Mike's story of how the Middle School teaches and tracks student growth in non-cognitive skills--"Personal Responsibility for Individual Daily Effort," and the kids get excited about the highly coveted "PRIDE"  bracelets.

The Ellington folks' stories of the challenges they'd faced, like the desire of parents for letter grades, and our discussion of how these challenges will be even greater at the high school level.

And our brief, but telling discussion of the need to cut back on the curriculum when using a mastery-based approach, since it takes more time, but that it's probably worth it if the students are learning the material better.

Discussions like these on Twitter and with my cohort in my administrative prep classes have been absolutely invaluable over the past couple of years in shaping my vision and building my capacity (I hope) for improvement.

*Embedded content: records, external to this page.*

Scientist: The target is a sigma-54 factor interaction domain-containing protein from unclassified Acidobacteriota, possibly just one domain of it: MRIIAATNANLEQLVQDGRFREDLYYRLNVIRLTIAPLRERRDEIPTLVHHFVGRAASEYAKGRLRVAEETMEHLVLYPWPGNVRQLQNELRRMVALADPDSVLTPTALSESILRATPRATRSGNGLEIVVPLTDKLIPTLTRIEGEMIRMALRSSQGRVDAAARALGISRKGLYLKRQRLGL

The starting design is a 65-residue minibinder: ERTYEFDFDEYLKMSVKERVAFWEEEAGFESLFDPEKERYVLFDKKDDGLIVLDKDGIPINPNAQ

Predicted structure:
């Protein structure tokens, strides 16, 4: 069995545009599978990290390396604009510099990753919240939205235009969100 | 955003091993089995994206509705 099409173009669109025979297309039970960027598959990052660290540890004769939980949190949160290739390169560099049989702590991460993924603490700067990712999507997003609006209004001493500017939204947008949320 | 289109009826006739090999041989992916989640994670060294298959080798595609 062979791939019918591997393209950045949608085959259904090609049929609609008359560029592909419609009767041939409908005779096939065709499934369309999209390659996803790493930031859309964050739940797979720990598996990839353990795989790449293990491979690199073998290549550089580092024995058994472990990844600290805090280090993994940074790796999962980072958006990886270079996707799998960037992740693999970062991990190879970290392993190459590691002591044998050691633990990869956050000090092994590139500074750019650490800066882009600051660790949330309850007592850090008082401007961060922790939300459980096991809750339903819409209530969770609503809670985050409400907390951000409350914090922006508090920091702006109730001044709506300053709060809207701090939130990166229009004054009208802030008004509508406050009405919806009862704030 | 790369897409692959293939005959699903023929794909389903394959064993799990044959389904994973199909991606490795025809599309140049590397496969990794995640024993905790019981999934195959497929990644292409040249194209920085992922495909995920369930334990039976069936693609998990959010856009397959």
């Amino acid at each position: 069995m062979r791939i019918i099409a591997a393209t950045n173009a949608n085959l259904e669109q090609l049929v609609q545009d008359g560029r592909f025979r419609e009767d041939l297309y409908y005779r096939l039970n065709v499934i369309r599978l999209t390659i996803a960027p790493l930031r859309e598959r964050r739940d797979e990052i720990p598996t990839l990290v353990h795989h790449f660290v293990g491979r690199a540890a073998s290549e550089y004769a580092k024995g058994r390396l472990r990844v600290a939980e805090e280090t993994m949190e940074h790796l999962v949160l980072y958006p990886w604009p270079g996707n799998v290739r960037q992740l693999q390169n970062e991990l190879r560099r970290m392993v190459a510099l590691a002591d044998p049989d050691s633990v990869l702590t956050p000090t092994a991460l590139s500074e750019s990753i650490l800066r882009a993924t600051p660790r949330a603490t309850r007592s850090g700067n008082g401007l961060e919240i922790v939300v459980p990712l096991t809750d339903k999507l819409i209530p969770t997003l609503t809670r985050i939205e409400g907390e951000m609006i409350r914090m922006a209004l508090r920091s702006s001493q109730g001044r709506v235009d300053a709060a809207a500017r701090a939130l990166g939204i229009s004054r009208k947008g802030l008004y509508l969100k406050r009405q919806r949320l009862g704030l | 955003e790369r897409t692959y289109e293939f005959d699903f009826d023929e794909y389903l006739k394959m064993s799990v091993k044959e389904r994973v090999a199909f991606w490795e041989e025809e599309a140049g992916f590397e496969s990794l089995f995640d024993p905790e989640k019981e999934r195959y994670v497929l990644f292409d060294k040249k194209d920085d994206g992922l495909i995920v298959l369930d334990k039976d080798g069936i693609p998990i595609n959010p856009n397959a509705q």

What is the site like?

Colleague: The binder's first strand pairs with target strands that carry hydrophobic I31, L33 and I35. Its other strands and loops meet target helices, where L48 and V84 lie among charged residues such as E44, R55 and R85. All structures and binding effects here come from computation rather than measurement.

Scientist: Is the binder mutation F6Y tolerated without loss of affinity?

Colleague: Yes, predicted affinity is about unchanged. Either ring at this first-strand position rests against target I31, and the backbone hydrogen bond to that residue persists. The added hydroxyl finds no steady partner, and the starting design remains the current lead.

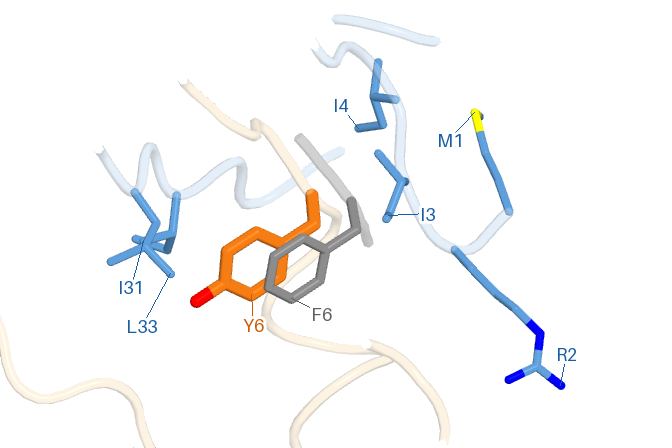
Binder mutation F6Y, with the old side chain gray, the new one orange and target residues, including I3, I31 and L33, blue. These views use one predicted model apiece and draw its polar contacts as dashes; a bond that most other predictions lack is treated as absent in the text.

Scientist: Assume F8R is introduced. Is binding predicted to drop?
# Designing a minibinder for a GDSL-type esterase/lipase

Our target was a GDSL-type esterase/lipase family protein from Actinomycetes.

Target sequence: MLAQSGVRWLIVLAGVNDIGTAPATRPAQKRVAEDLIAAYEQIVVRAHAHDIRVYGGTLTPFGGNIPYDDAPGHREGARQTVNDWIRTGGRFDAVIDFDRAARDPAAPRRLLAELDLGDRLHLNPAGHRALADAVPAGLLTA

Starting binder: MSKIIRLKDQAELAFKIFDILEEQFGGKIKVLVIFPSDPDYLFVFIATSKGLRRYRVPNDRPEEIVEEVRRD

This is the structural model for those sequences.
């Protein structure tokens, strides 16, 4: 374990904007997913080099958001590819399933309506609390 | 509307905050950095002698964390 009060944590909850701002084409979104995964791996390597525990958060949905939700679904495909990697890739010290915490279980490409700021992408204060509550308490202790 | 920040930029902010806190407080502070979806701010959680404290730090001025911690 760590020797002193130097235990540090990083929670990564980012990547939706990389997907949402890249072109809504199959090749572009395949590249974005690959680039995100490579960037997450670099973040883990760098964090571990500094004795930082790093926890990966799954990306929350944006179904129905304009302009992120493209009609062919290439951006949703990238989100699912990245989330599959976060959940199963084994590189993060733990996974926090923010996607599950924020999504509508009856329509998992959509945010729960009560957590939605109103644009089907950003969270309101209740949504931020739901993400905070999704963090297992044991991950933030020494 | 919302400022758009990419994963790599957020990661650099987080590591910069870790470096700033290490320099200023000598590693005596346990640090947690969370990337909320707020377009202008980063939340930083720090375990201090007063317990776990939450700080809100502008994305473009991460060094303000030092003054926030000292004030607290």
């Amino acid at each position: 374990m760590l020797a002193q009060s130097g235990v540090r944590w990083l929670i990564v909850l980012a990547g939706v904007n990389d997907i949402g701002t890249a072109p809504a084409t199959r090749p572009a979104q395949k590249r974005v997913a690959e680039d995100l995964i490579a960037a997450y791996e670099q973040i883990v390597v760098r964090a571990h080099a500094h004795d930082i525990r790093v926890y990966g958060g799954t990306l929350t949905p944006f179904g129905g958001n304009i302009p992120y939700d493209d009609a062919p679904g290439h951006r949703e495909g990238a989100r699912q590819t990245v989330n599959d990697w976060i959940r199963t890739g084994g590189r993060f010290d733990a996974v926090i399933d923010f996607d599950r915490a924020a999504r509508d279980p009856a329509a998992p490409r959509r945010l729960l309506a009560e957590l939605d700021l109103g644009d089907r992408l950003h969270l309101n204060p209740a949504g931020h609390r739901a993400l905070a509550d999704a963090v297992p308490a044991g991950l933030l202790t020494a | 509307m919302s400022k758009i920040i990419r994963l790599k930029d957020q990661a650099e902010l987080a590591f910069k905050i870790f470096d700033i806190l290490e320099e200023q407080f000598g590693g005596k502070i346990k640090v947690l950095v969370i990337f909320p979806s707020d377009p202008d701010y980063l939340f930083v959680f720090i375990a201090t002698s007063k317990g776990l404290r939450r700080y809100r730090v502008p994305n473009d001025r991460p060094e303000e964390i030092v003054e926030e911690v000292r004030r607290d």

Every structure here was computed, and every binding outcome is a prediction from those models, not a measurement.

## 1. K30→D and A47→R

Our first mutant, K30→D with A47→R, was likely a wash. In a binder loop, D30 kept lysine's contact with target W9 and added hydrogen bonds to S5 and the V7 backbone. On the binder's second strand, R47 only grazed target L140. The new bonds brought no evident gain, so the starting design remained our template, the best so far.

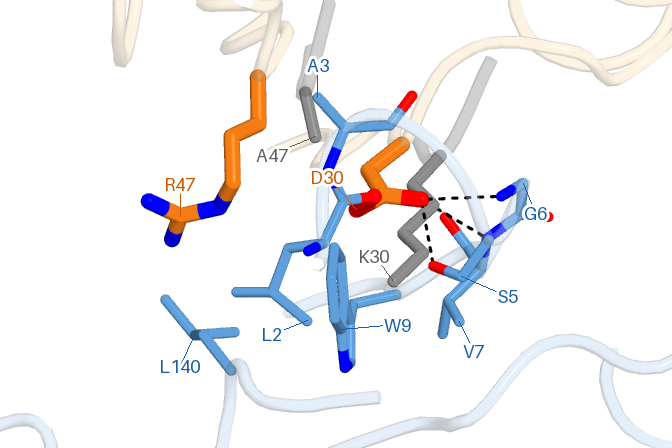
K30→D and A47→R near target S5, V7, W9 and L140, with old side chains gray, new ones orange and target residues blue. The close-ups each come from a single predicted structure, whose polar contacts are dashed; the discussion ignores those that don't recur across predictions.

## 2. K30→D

So I'm excited about the possibility of developing more face-to-face, inter-district opportunities like this in Connecticut.

Without collaboration, we really limit ourselves. It's so easy to get comfortable, or discouraged, in our little corner of the world. The perspectives of others are like additional eyes with which we can see the world, and ourselves, and the way to improvement. Their ideas are like pollination to our minds.

As Matt Ridley, wrote, one of the keys to human progress has been the recombination of ideas, what he called "Ideas having sex."

And it's always encouraging to be with people who are passionate about creating a system that serves kids better.